• Your assignment:
Show every line of the records below that contains the word "complex".

• Material provided:
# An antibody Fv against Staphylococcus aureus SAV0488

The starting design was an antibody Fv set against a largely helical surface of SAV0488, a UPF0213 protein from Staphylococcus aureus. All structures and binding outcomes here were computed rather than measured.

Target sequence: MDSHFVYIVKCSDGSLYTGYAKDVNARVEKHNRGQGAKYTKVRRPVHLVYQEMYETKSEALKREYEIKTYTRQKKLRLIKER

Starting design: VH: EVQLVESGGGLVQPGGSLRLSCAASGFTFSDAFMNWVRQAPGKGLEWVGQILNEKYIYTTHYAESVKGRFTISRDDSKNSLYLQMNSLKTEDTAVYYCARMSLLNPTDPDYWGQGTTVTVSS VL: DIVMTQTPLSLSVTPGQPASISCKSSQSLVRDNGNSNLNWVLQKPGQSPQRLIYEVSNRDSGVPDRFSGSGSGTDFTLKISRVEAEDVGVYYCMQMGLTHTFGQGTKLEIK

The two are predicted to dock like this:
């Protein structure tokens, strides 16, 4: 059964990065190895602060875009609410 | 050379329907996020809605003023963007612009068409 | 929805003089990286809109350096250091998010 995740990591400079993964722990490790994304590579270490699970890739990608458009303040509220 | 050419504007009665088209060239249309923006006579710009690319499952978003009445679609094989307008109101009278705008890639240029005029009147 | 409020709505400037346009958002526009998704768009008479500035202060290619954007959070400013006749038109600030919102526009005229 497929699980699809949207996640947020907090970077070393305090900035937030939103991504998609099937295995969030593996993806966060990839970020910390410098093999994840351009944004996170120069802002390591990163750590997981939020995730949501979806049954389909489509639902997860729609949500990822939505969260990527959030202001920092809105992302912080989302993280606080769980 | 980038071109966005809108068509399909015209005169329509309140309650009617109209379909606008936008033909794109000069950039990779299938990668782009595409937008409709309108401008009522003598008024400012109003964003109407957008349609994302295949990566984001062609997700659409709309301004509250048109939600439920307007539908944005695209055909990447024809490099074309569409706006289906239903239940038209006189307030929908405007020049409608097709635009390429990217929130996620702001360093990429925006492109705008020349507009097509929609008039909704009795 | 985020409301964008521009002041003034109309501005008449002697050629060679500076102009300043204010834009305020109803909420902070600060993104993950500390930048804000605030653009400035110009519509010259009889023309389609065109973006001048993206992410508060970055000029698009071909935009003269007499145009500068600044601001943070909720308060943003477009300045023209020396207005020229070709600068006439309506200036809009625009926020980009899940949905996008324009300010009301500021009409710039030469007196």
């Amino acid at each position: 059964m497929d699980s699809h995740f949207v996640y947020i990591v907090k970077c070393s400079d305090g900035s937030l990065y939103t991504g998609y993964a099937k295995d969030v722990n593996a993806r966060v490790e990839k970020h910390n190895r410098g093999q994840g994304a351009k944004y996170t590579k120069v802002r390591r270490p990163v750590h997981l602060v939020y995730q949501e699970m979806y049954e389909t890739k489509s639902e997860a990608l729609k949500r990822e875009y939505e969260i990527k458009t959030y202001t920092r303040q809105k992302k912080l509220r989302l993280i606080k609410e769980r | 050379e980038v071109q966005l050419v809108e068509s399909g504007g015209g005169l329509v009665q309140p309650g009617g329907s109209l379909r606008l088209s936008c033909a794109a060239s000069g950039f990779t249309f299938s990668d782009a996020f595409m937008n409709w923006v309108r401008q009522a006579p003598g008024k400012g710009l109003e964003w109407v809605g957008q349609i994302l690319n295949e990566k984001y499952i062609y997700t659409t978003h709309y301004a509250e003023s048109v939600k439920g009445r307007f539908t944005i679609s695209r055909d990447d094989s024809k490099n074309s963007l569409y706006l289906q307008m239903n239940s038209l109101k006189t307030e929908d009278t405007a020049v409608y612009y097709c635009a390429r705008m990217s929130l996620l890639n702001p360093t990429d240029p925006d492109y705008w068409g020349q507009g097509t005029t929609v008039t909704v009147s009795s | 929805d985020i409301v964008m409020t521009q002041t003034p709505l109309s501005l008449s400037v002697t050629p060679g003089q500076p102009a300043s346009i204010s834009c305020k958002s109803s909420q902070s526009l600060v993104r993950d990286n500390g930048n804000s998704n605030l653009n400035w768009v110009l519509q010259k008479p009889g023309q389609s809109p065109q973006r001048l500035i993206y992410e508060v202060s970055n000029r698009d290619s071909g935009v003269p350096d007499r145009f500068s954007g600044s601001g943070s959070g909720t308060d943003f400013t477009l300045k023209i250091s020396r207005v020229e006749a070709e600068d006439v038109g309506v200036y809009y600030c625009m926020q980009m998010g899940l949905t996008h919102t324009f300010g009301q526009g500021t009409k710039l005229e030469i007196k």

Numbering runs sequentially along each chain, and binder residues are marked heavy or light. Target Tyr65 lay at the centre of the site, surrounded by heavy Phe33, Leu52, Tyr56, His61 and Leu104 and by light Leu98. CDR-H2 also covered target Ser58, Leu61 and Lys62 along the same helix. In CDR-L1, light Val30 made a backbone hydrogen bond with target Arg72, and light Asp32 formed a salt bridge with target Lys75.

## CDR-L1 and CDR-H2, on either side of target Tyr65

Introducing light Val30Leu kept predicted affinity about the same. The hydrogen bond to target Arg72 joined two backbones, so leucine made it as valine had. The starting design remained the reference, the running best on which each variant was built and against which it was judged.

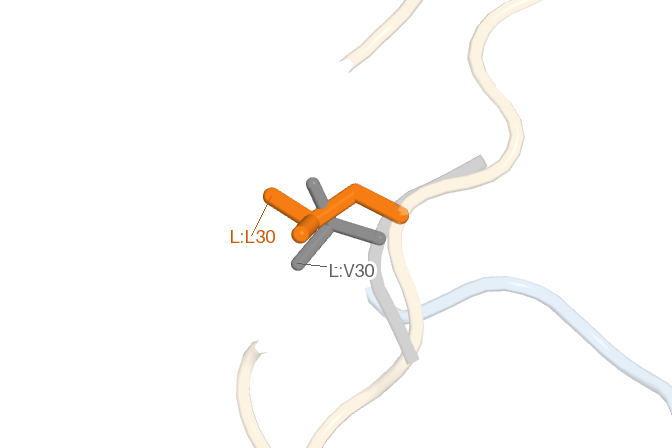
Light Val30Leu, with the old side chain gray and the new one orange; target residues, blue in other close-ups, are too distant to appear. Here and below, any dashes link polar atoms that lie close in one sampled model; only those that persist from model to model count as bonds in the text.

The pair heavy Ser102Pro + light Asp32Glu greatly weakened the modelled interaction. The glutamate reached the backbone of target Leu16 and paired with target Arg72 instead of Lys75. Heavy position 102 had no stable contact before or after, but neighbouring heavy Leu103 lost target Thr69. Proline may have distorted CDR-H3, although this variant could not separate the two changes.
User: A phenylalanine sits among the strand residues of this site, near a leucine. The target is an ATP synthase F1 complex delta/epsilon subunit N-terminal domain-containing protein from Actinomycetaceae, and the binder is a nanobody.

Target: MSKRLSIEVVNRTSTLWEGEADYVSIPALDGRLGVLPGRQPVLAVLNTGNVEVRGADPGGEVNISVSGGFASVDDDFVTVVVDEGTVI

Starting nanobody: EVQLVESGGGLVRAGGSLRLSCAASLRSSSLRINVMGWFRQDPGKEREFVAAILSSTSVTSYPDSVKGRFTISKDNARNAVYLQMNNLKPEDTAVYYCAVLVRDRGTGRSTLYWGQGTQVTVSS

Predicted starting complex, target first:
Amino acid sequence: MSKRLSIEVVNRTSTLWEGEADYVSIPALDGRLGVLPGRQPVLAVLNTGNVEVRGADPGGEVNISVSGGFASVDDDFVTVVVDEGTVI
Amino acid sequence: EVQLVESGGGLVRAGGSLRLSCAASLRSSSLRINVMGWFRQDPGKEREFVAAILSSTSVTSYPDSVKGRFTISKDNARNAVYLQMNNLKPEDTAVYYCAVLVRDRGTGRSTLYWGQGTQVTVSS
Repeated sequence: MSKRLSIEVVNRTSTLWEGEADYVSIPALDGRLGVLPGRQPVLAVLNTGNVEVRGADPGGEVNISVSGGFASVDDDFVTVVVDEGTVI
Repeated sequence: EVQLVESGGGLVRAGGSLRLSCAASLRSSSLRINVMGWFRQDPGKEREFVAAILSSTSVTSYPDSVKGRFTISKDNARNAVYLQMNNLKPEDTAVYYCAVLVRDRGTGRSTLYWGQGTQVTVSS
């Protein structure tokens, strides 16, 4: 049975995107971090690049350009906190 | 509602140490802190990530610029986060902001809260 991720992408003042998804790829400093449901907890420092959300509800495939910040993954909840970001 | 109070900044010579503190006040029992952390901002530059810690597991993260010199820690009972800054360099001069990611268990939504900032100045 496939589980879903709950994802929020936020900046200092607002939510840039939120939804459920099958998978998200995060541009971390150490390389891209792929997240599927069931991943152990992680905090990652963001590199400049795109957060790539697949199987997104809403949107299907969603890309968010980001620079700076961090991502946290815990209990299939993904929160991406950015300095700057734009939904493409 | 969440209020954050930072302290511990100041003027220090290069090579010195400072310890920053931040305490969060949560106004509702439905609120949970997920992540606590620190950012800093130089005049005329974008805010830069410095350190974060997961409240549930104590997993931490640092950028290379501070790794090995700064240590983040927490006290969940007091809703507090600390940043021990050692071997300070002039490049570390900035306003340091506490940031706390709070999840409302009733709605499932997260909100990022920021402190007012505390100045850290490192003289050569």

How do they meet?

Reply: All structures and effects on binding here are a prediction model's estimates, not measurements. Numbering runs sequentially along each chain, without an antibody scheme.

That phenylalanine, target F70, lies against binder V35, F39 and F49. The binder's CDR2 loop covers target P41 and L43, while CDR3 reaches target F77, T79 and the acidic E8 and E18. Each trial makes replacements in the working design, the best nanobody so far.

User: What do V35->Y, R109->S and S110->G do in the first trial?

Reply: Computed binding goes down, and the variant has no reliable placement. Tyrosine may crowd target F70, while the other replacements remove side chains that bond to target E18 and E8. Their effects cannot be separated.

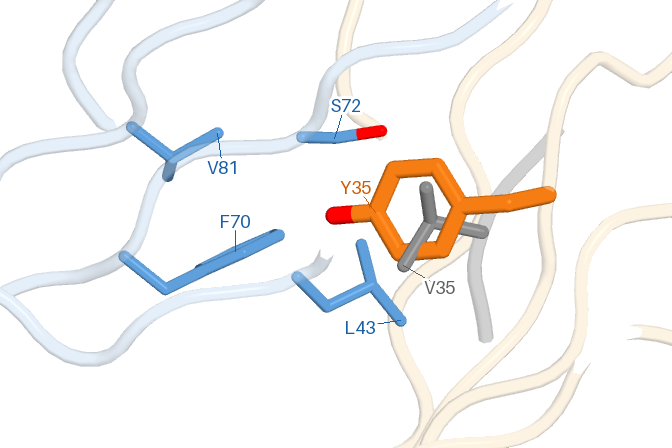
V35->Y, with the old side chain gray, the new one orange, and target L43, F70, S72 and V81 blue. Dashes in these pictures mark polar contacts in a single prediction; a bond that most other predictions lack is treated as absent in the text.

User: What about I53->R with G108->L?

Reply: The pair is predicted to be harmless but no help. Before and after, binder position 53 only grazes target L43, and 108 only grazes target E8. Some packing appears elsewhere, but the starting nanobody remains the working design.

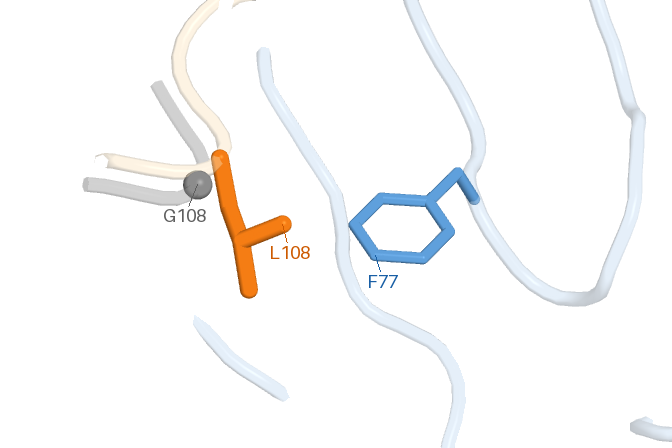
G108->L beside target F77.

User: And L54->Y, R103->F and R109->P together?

• Response area:
User: A phenylalanine sits among the strand residues of this site, near a leucine. The target is an ATP synthase F1 complex delta/epsilon subunit N-terminal domain-containing protein from Actinomycetaceae, and the binder is a nanobody.
Predicted starting complex, target first:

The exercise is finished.